Después de arreglar el vestido al pie
de la cama, indicó el corpiño de algodón en los breteles de punto, bajo los
cuales el muchacho podía adivinar los senos pesados y marchitos, tal vez con
pelos en los pezoncitos negros, y respondió negativamente, cuando entonces ella
que conservaba el dinero en la mano, lo dobló tres veces y lo guardó en el
corpiño. Aún de pie le abrió los blandos brazos blancuzcos en los que sorprendió
la primera señal de coquetería en el cuerpo de la vieja: las axilas estaban de depiladas,
y pensó “bajo la vieja duerme la cortesana” que, con algún esfuerzo, se
arrodilló en la cama y, al tintinear dos o tres medallitas en el cuello, las
tiró para la espalda. Las apartó simplemente, no las tiró, pues tal verbo
implica una acción de cualquier modo apresurada, la vieja era lerda y traía en los gestos
graves el sosiego adquirido en la silla de mimbre y, mientras tanto, el
muchacho le recorría despaciosamente la espalda lisa con los dedos de quien
acaricia un animal muy querido hasta que encontraron un carozo o arruga,
comenzando entonces a describir lentos círculos, que partían y regresaban
siempre a ese duro nudo, y él se puso a tragar saliva ruidosamente. Manos
viscosas de sudor, apresó con brutalidad la nuca de la vieja, que tenía los
cabellos cortos y, atrayéndola hacia sí, constataba la indecisión de ella negándose
todavía a su feroz deseo.
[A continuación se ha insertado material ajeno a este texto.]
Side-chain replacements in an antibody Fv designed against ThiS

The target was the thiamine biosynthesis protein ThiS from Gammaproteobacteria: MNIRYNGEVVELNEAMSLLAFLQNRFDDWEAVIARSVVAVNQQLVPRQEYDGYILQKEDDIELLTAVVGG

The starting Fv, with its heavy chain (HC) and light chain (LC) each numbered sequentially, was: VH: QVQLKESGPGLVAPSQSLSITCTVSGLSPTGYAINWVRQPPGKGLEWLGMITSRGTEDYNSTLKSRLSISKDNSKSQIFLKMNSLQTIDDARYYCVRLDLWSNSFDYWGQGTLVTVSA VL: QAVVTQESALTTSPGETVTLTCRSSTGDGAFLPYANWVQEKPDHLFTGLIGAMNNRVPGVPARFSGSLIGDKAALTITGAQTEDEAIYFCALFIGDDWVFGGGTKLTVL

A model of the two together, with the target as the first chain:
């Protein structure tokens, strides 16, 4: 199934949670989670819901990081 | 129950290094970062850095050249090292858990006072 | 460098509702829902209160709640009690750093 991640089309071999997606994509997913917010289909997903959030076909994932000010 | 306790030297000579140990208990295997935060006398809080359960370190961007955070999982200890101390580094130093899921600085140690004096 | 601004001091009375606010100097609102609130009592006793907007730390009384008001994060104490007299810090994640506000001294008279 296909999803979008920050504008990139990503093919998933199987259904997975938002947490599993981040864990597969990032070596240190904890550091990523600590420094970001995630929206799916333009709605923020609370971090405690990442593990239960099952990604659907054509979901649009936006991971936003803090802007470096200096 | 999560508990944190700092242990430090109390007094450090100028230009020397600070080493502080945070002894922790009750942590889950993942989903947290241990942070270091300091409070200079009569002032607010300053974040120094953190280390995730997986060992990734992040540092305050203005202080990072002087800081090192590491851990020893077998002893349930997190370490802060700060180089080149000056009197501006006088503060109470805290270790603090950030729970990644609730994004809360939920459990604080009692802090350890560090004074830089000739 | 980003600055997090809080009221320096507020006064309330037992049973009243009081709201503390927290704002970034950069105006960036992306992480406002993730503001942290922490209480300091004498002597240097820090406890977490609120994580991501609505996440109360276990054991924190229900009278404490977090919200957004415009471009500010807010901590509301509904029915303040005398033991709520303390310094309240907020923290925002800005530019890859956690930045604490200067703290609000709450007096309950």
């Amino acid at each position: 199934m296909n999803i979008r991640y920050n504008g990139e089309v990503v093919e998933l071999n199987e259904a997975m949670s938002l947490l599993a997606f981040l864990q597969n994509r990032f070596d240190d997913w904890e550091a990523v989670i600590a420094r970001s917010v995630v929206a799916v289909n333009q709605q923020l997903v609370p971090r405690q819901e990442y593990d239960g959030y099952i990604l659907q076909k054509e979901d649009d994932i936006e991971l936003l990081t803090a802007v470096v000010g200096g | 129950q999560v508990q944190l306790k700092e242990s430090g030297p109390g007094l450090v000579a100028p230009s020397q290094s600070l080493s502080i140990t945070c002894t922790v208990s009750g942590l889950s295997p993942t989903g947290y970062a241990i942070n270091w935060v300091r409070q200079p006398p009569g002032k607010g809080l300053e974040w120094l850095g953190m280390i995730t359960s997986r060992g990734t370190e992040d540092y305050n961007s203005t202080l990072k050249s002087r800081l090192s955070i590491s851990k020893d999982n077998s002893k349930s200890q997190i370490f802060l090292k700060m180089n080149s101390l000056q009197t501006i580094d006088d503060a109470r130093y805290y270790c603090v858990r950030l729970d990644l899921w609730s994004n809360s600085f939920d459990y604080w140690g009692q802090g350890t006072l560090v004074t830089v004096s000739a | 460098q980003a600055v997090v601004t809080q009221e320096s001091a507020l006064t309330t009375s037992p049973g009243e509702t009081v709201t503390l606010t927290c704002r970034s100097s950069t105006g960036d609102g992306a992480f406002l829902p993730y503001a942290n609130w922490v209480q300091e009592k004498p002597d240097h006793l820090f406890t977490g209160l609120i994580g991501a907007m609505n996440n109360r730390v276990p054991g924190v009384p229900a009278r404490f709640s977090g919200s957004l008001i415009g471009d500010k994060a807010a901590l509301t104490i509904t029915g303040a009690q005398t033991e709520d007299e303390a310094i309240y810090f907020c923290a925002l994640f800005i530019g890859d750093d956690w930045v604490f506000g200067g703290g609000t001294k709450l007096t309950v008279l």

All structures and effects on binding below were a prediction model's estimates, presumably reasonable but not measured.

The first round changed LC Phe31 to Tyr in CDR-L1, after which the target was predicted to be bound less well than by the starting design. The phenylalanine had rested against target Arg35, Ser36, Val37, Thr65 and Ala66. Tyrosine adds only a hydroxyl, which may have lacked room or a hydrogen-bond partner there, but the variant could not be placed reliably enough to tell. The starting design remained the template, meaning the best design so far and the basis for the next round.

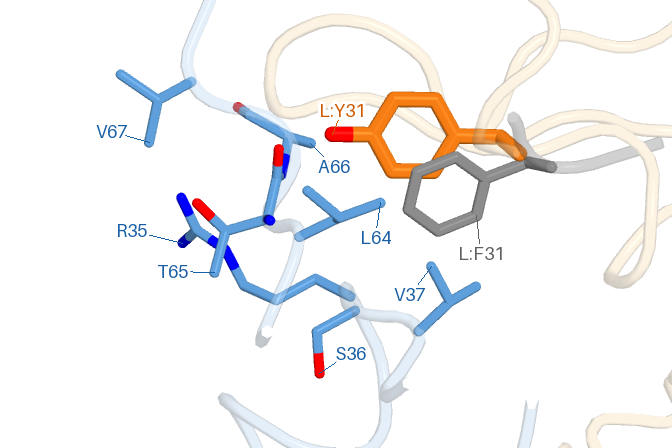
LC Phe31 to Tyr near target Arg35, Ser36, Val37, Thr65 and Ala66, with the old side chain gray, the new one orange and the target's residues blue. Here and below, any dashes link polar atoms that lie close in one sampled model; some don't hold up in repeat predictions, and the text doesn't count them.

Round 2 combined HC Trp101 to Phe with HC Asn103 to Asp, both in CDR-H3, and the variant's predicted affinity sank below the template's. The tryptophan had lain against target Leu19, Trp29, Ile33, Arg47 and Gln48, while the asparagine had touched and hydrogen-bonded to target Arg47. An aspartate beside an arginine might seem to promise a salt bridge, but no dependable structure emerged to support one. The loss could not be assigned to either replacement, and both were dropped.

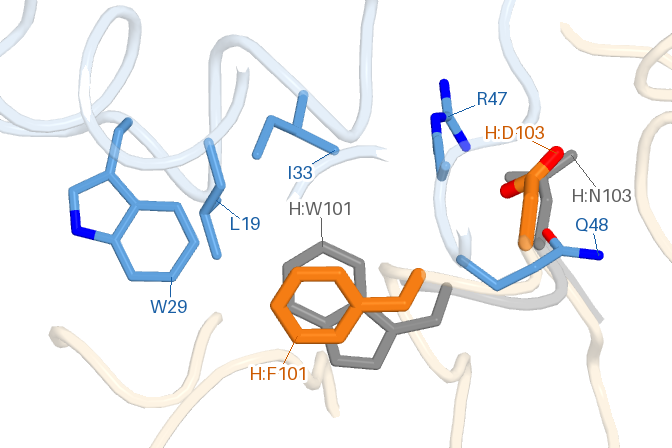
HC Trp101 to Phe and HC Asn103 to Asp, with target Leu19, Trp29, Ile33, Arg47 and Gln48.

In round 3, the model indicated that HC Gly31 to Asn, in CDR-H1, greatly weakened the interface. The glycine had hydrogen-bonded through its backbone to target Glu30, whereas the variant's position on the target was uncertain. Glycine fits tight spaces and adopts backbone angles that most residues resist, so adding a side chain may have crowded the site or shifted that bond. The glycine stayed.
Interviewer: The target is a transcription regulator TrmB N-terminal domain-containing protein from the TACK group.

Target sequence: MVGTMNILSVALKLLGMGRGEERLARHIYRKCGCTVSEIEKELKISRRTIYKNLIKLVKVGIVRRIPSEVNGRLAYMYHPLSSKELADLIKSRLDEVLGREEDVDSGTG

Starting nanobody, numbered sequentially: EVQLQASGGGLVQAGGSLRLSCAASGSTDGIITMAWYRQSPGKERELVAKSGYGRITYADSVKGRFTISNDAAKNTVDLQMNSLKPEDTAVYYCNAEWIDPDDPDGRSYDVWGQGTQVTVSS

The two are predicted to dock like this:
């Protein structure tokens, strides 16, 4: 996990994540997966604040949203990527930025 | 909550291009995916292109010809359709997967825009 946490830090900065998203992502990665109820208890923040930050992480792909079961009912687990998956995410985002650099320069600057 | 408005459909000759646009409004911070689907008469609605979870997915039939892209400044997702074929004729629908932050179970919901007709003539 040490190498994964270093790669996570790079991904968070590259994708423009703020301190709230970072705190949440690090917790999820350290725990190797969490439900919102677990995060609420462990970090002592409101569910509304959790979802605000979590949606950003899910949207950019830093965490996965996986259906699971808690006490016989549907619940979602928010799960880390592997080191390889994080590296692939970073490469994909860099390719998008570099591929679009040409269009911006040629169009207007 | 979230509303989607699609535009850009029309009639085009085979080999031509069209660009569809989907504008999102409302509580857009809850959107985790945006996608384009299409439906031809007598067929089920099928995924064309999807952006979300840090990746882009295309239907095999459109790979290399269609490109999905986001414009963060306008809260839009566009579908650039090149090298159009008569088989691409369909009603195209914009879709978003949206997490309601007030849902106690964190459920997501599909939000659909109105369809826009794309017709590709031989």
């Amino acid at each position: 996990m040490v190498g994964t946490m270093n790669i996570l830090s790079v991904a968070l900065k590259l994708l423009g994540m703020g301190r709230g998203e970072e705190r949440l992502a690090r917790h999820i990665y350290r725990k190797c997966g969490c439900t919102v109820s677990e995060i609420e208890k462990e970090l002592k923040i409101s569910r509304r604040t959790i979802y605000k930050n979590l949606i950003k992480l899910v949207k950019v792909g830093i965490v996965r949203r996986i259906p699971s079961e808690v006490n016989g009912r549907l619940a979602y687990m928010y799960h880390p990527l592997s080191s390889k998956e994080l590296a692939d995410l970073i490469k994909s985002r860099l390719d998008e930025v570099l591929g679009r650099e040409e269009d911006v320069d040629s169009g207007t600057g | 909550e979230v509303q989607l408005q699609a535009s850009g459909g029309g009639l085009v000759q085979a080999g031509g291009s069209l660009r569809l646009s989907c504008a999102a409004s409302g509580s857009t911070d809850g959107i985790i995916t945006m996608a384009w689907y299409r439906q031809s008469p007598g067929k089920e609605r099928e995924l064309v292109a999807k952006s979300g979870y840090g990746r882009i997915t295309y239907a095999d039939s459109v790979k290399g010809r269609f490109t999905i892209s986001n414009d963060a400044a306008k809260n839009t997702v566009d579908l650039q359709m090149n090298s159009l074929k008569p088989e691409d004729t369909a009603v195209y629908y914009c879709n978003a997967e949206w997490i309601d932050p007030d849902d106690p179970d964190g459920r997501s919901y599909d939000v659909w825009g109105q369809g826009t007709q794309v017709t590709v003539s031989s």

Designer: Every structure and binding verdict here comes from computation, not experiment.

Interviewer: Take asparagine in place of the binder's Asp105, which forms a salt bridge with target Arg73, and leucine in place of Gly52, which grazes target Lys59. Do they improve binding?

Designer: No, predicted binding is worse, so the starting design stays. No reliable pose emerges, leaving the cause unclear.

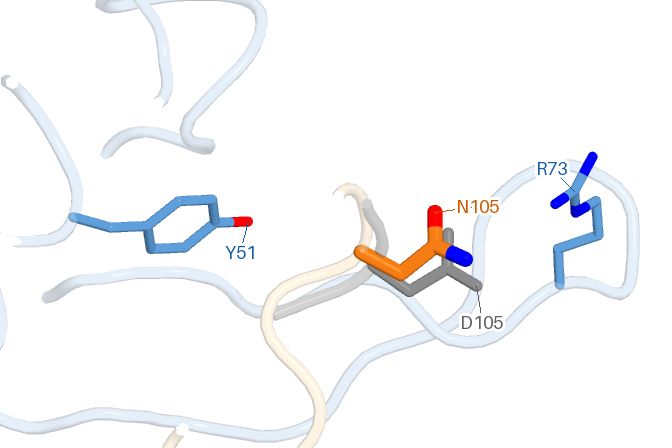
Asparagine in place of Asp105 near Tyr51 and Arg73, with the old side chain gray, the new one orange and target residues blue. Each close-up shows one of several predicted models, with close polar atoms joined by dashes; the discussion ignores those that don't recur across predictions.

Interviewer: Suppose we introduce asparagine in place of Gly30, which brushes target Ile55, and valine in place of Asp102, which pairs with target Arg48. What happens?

Girando levemente la cabeza hacia la mesa, donde
había un rollo de papel, ella quiso extender la mano, pero el muchacho se lo
impidió y, ya con los ojos cerrados, le aproximaba poco a poco su cabeza a la
de él, entre las protestas inútiles de “non…non…en la boca non…”, besándola por
fin y, hasta en el beso, la vieja se resistía, sin abrir los labios fríos y
arrugados, sostenida la dentadura con la punta de la lengua en el paladar.